2. Der Senat von Berlin wird aufgefordert, sich dafür einzusetzen, dass noch im Jahre 2000 gemeinsam mit der Bundesregierung, dem Zentralrat Deutscher Sinti und Roma und dem Landesverband Deutscher Sinti und Roma Berlin-Brandenburg e. V. ein Initiativkreis zur Auslobung des Mahnmals gebildet und hinsichtlich dessen Gestaltung ein Wettbewerb ausgeschrieben wird,

3. Der Senat wird verpflichtet, dem Abgeordnetenhaus bis zum 30. November 2000 über den Stand zu berichten.

Begründung:

Bereits 1994 hatten die damaligen Senatoren Ulrich RoloffMomin (Kultur) und Wolfgang Nagel (Bauen) dem Zentralrat Deutscher Sinti und Roma die Errichtung eines an zentraler Stelle befindlichen Mahnmals zu Ehren der über 500 000 von den Nationalsozialisten ermordeten Sinti und Roma zugesagt. Diese Aussage wurde noch 1994 von der damaligen Bürgermeisterin Christine Bergmann bestätigt. Das Abgeordnetenhaus sollte endlich dafür sorgen, dass von Seiten Berlins die damals gegebenen Zusagen ­ auch wenn sie nicht die verbindliche Form eines Senatsbeschlusses fanden ­ eingehalten werden. Auch der Beschluss des Deutschen Bundestages vom 25. Juni 1999 zum Denkmal für die ermordeten Juden Europas fordert, „die Erinnerung an alle Opfer des Nationalsozialismus und ihre Würdigung in geeigneter Weise sicherzustellen" (Drs. 14/1238). Entscheidend ist zu berücksichtigen, dass von Berlin aus der Völkermord an den Sinti und Roma systematisch geplant und betrieben wurde. Berlin diente bereits im Jahre 1936 als Modellfall für die systematische „Säuberung" Deutschlands von der „Zigeunerplage", wie es der damalige menschenverachtende Sprachgebrauch artikulierte. Im Vorfeld der Olympischen Spiele von Berlin wurden die Berliner Sinti und Roma in das menschenunwürdige „Zigeunerlager Marzahn" deportiert.

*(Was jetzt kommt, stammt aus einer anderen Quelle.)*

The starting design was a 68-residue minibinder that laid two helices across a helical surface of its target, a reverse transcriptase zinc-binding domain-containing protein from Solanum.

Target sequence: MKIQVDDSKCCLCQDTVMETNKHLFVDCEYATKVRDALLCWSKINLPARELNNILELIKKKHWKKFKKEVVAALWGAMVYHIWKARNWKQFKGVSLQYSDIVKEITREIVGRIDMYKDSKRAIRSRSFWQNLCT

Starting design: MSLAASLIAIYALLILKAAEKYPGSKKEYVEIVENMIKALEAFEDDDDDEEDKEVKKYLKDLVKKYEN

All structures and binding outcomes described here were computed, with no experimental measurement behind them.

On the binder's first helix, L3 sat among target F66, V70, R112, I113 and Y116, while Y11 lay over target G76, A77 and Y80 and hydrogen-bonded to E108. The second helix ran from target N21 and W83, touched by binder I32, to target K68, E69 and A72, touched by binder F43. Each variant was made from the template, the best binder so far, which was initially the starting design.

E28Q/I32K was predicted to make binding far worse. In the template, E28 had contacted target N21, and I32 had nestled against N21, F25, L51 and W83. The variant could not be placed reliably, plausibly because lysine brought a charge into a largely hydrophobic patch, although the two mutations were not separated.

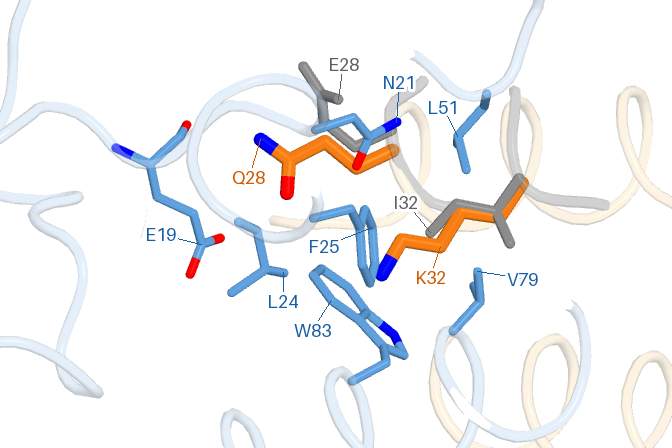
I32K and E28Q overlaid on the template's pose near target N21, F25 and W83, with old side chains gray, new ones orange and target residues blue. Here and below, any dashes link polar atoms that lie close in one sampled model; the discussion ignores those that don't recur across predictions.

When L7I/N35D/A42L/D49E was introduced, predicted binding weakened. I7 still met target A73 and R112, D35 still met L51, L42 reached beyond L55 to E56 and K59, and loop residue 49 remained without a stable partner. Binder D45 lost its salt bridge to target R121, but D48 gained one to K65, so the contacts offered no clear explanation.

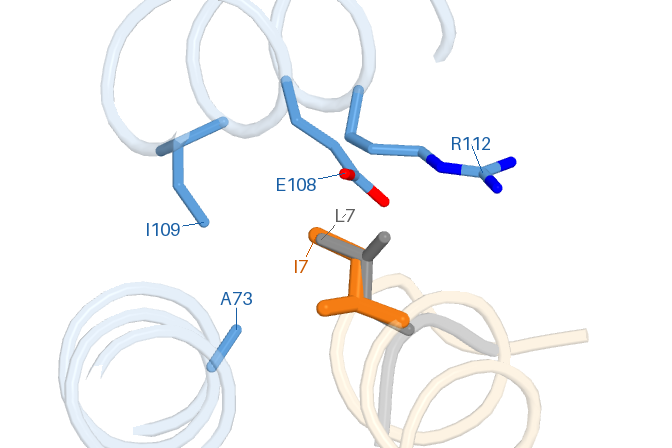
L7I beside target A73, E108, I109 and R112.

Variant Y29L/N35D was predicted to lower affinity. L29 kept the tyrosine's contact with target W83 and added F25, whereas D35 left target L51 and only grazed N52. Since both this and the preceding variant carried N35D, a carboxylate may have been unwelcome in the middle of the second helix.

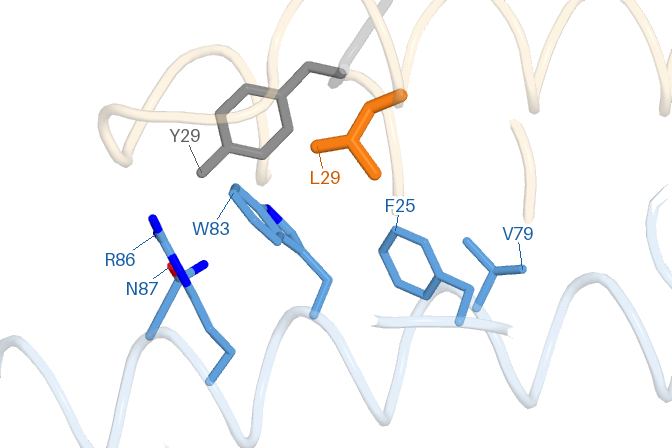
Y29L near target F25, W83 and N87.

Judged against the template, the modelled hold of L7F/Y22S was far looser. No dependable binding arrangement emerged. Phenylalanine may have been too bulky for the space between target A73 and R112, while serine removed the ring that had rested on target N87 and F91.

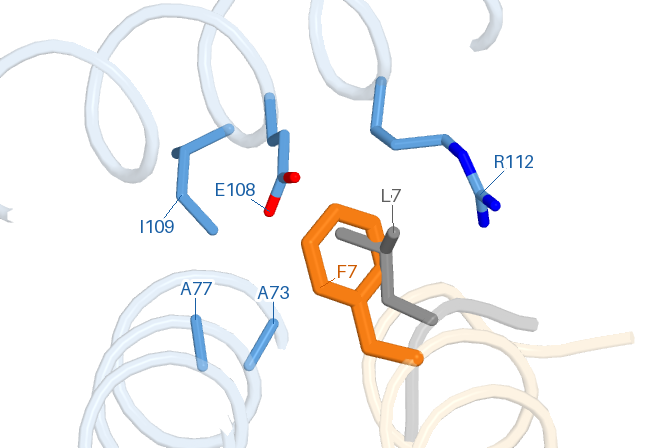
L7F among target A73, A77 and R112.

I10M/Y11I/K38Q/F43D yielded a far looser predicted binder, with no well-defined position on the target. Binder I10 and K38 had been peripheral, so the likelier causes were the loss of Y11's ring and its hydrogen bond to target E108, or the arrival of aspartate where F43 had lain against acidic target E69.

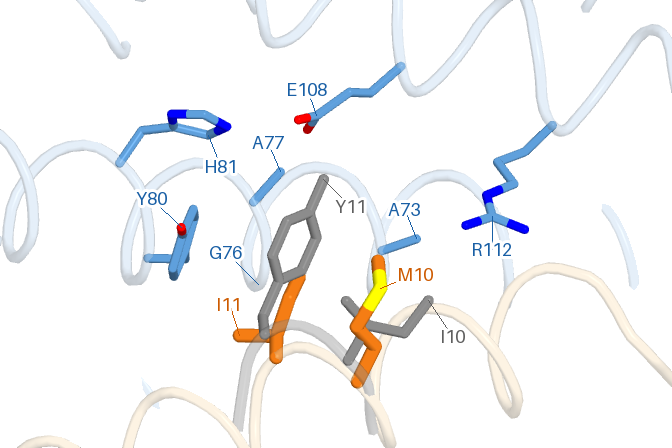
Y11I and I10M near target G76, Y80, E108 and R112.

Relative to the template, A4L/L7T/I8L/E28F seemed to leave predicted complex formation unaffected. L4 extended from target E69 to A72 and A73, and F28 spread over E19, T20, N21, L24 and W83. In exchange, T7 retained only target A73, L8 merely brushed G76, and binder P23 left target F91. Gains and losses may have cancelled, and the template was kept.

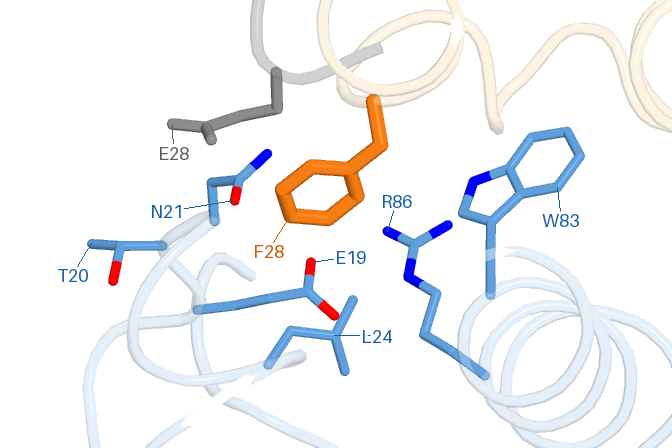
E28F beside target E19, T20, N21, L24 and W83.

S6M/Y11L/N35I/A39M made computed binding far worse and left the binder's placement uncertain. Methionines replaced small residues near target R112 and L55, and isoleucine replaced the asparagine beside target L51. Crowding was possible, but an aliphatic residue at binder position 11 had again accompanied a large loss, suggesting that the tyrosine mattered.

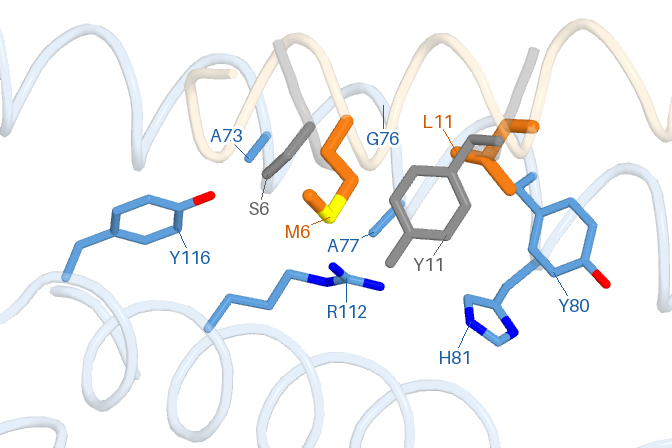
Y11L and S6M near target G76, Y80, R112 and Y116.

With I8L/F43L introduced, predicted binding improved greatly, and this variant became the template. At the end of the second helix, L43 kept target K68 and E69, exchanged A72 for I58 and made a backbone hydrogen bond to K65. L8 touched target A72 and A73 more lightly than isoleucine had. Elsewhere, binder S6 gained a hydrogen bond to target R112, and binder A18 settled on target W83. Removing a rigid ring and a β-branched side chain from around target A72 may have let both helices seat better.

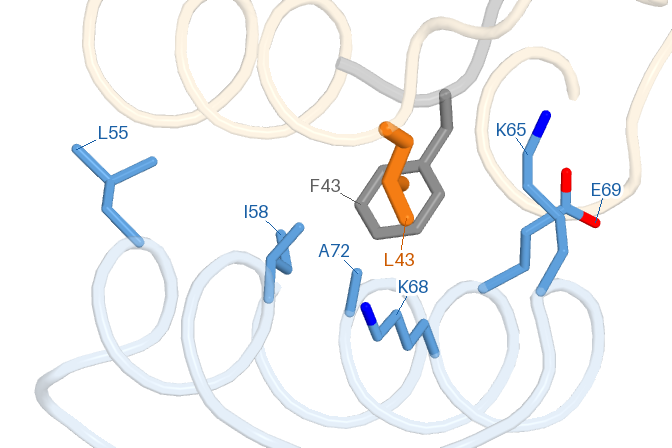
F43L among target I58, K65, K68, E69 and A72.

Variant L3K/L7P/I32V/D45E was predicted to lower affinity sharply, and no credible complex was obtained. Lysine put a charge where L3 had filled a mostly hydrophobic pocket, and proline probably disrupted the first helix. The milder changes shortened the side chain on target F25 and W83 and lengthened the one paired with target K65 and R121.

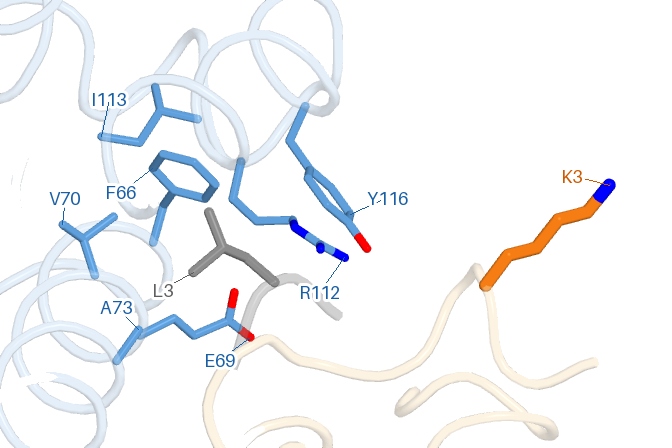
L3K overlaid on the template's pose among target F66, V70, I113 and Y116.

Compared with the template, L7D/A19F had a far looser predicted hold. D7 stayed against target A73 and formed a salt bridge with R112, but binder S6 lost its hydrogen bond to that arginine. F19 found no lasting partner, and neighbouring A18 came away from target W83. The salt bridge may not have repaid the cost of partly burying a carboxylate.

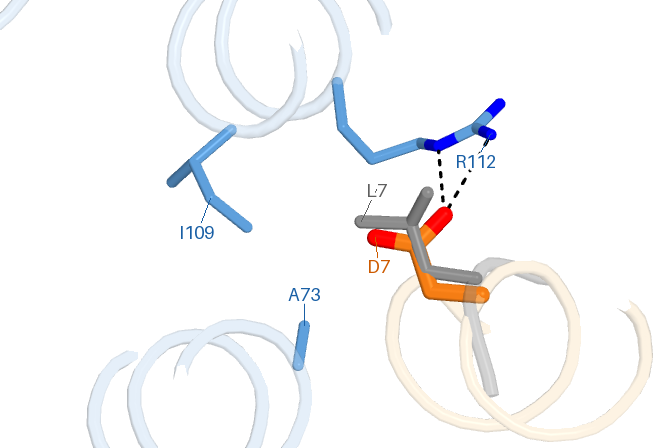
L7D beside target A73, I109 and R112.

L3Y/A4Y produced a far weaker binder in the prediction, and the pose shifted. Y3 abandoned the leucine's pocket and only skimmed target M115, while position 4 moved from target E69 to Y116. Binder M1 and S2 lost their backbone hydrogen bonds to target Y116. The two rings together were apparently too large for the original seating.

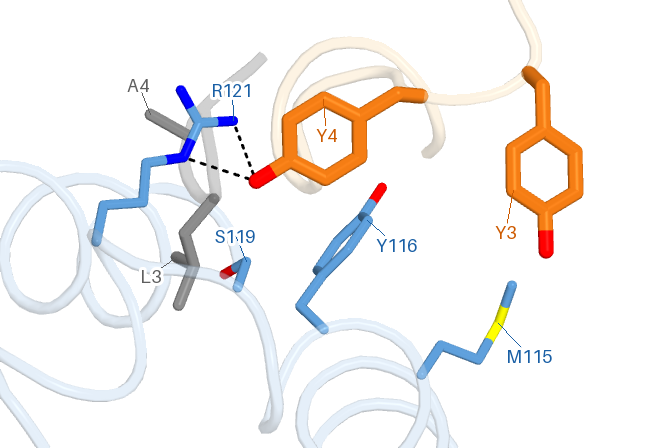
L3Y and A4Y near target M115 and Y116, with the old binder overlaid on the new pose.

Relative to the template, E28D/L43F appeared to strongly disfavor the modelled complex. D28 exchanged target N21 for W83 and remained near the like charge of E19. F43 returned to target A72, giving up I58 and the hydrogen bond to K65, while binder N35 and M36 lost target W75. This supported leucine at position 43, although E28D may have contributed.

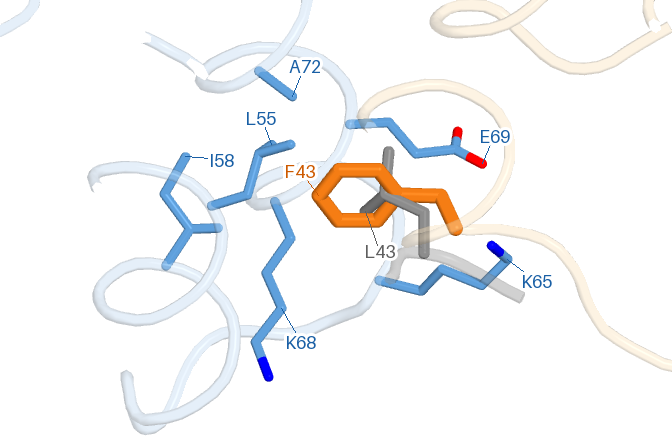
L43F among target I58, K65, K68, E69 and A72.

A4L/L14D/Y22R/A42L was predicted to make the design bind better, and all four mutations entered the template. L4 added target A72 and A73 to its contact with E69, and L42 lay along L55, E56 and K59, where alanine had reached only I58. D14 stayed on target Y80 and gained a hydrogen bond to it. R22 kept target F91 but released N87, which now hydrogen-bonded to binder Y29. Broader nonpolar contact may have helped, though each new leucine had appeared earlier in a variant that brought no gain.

Von Marzahn aus gingen die meisten betroffenen Menschen während des Krieges den Weg zur Vernichtung nach Auschwitz. Der Völkermord an den Sinti und Roma gehört zu den lange tabuisierten Themen deutscher Geschichtsaufarbeitung. Der 1987 auf Druck von Bürgerinitiativen und der Evangelischen Kirche von der DDR am Rande des ehemaligen Marzahner Konzentrationslagers errichtete Gedenkstein erinnert zwar an den historischen Ort, vermag aber keinesfalls ein zentrales Mahnmal, das an die beabsichtigte und beinahe realisierte Vernichtung eines ganzen Volkes erinnern soll, zu ersetzen. Gerade vor dem Hintergrund aktueller Fremden- und insbesondere „Zigeuner"-Feindlichkeit ­ nicht nur in Deutschland ­ käme einem solchen Mahnmal eine besondere Bedeutung zu. Das Schicksal der ermordeten Sinti und Roma lässt sich nicht mit dem anderer „Opfergruppen" aufrechnen.